Lines containing the word "stayed" are the ones to copy from the records below.

Source data
☆ ☆ ☆ ☆ ☆

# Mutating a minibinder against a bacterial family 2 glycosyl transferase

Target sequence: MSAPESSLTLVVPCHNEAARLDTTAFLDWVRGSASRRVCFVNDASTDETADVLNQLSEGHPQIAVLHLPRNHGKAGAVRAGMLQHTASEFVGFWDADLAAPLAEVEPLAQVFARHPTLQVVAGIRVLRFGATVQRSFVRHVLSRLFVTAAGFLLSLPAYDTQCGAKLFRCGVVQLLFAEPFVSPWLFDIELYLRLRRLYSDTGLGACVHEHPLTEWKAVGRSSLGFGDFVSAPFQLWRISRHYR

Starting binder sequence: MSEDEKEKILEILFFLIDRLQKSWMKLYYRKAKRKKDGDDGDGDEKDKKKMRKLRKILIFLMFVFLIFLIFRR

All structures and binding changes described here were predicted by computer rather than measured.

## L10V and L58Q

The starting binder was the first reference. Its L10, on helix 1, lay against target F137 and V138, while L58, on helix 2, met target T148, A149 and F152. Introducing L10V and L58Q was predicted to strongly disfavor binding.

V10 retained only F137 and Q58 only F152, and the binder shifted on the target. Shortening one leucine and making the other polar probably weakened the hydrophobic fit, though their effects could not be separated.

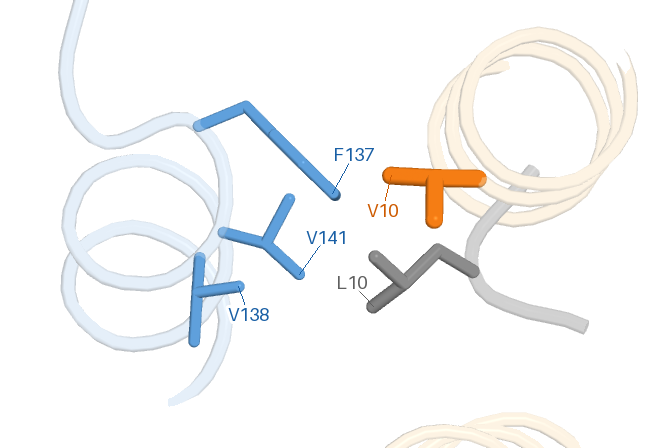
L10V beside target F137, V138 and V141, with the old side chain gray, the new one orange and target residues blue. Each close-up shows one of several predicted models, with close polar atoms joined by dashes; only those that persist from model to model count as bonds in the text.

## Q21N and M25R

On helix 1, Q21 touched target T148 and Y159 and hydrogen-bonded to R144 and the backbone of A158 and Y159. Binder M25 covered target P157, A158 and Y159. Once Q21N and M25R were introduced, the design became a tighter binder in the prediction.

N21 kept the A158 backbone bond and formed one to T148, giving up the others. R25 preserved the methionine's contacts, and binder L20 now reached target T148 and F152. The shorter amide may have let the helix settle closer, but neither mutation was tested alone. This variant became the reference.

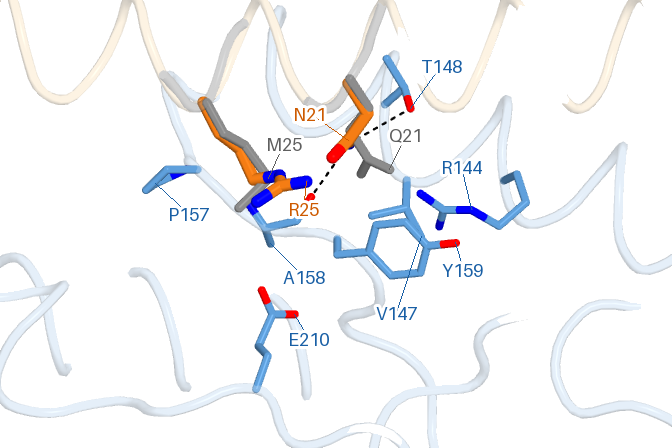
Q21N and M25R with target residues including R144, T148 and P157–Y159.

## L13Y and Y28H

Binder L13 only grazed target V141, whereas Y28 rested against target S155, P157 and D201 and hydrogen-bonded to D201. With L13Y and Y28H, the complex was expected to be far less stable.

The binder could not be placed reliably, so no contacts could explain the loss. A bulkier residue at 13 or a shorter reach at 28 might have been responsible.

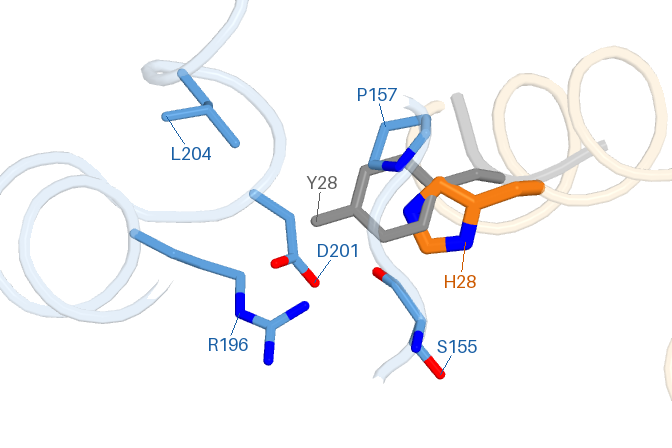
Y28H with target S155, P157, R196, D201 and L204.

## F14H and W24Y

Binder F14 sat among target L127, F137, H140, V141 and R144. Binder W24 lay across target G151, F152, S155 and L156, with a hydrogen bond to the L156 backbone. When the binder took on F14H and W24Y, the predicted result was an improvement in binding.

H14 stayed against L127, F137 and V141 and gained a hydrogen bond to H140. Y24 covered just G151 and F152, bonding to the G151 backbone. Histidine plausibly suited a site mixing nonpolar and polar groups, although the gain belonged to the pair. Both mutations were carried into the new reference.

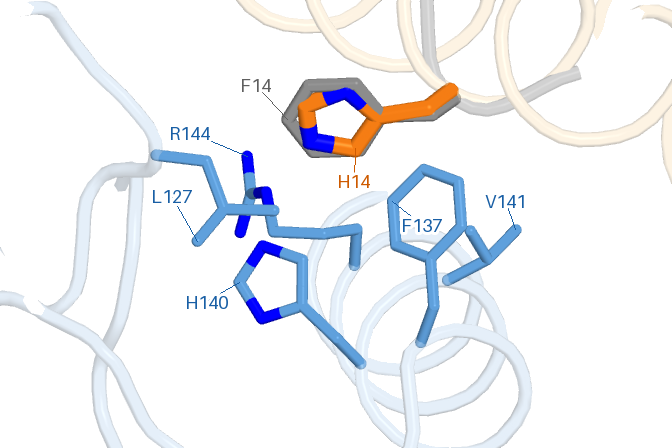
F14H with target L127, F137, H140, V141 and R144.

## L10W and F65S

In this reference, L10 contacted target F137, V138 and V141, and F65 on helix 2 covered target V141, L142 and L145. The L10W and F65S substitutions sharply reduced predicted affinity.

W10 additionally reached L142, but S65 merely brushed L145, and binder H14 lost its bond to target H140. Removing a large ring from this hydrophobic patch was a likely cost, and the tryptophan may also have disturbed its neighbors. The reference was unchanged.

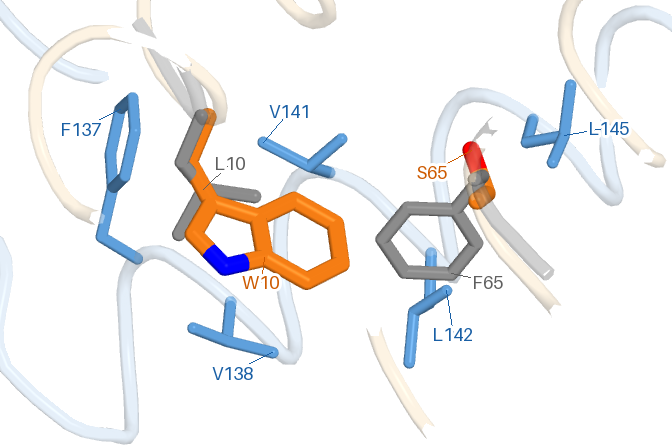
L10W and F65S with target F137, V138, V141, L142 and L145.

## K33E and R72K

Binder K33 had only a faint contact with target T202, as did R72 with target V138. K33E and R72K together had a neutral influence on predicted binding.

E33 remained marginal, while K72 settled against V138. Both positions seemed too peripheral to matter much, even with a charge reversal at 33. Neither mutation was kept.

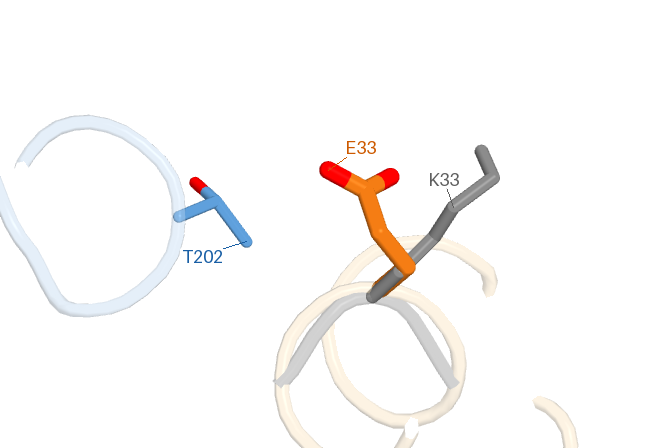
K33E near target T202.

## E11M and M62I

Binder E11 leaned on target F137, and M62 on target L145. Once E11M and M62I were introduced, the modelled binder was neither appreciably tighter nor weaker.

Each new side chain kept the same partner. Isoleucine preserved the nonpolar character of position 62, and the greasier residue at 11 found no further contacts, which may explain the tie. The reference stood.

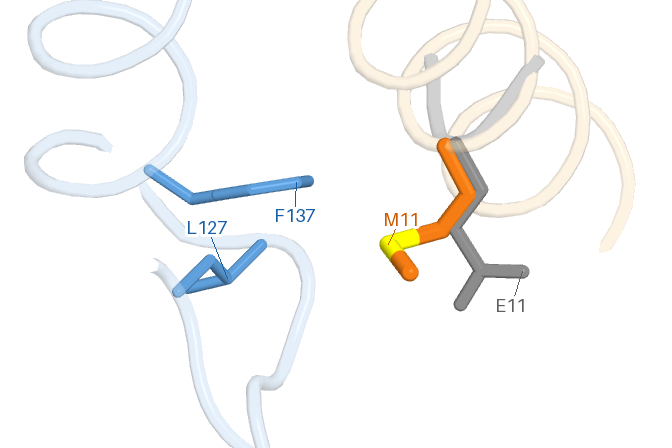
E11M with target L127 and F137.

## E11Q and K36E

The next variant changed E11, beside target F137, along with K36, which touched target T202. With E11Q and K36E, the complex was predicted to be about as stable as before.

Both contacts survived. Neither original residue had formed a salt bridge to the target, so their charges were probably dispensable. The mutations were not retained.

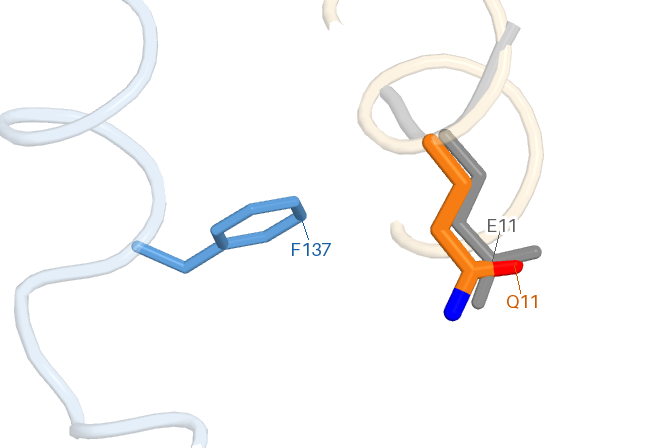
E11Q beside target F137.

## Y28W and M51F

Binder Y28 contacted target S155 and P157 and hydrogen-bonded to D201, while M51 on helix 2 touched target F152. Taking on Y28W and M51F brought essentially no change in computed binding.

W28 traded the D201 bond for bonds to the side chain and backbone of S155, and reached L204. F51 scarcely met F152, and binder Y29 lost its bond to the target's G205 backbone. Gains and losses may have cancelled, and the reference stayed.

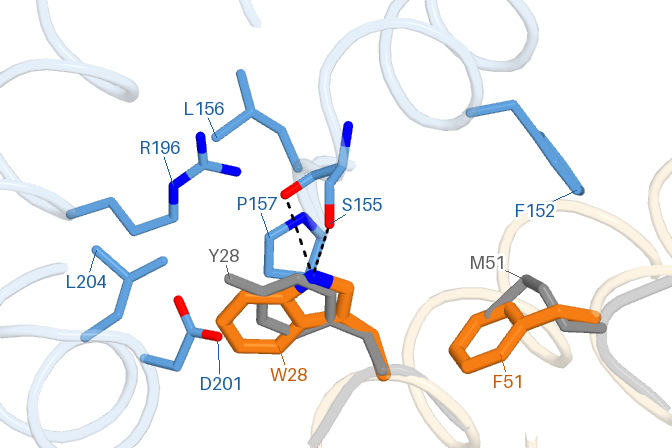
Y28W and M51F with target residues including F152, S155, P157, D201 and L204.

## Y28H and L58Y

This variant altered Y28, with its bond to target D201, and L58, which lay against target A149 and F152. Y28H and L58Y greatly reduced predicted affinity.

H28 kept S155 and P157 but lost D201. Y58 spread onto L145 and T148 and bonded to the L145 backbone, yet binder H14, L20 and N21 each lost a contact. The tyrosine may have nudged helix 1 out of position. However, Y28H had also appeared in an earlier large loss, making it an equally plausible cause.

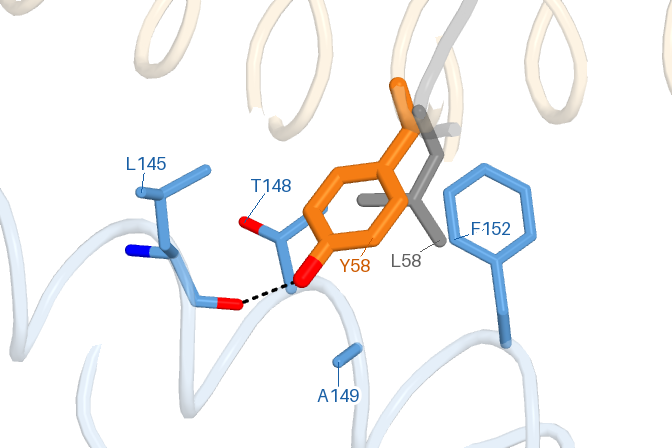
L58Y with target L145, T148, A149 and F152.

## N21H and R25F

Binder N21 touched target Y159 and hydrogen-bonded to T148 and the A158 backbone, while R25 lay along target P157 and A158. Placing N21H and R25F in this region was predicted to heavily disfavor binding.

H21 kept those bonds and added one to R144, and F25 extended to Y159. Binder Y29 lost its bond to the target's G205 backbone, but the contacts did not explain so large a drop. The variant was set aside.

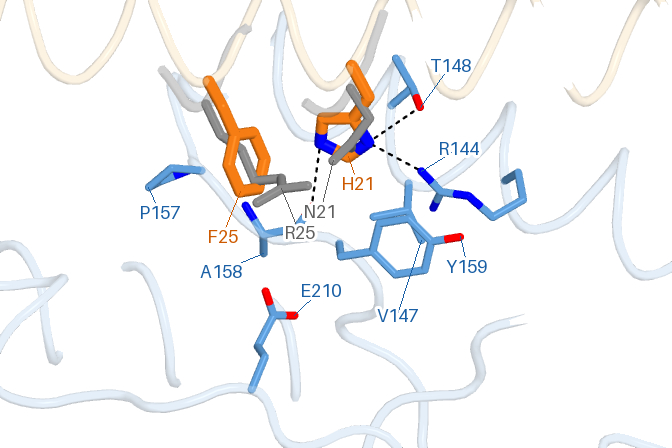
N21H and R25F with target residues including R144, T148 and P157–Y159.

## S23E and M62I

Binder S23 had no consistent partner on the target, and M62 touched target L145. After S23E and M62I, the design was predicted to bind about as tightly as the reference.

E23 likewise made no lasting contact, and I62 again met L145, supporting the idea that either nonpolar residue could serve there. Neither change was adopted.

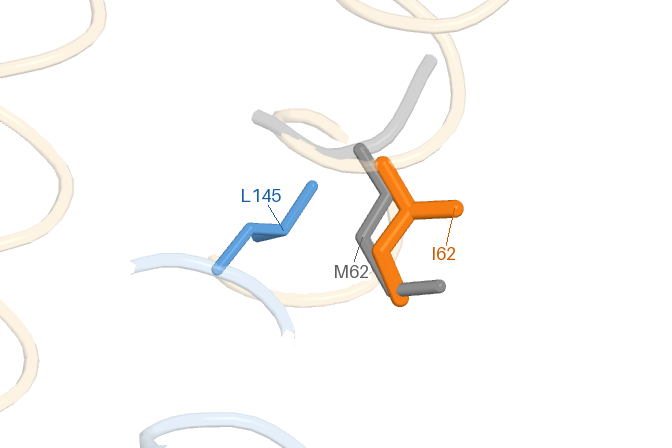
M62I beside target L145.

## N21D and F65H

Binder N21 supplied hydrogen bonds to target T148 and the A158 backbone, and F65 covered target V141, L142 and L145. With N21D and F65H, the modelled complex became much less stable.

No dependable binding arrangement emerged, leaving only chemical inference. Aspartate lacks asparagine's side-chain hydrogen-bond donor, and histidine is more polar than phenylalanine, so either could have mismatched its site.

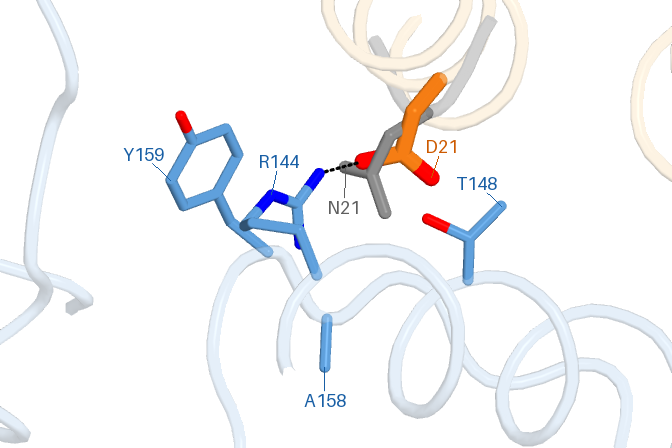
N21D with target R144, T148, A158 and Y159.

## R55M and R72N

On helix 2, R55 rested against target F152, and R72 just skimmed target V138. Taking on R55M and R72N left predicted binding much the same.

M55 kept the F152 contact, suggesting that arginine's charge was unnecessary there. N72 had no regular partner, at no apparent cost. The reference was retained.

☆ ☆ ☆ ☆ ☆

» Completed task
H14 stayed against L127, F137 and V141 and gained a hydrogen bond to H140. Y24 covered just G151 and F152, bonding to the G151 backbone. Histidine plausibly suited a site mixing nonpolar and polar groups, although the gain belonged to the pair. Both mutations were carried into the new reference.
W28 traded the D201 bond for bonds to the side chain and backbone of S155, and reached L204. F51 scarcely met F152, and binder Y29 lost its bond to the target's G205 backbone. Gains and losses may have cancelled, and the reference stayed.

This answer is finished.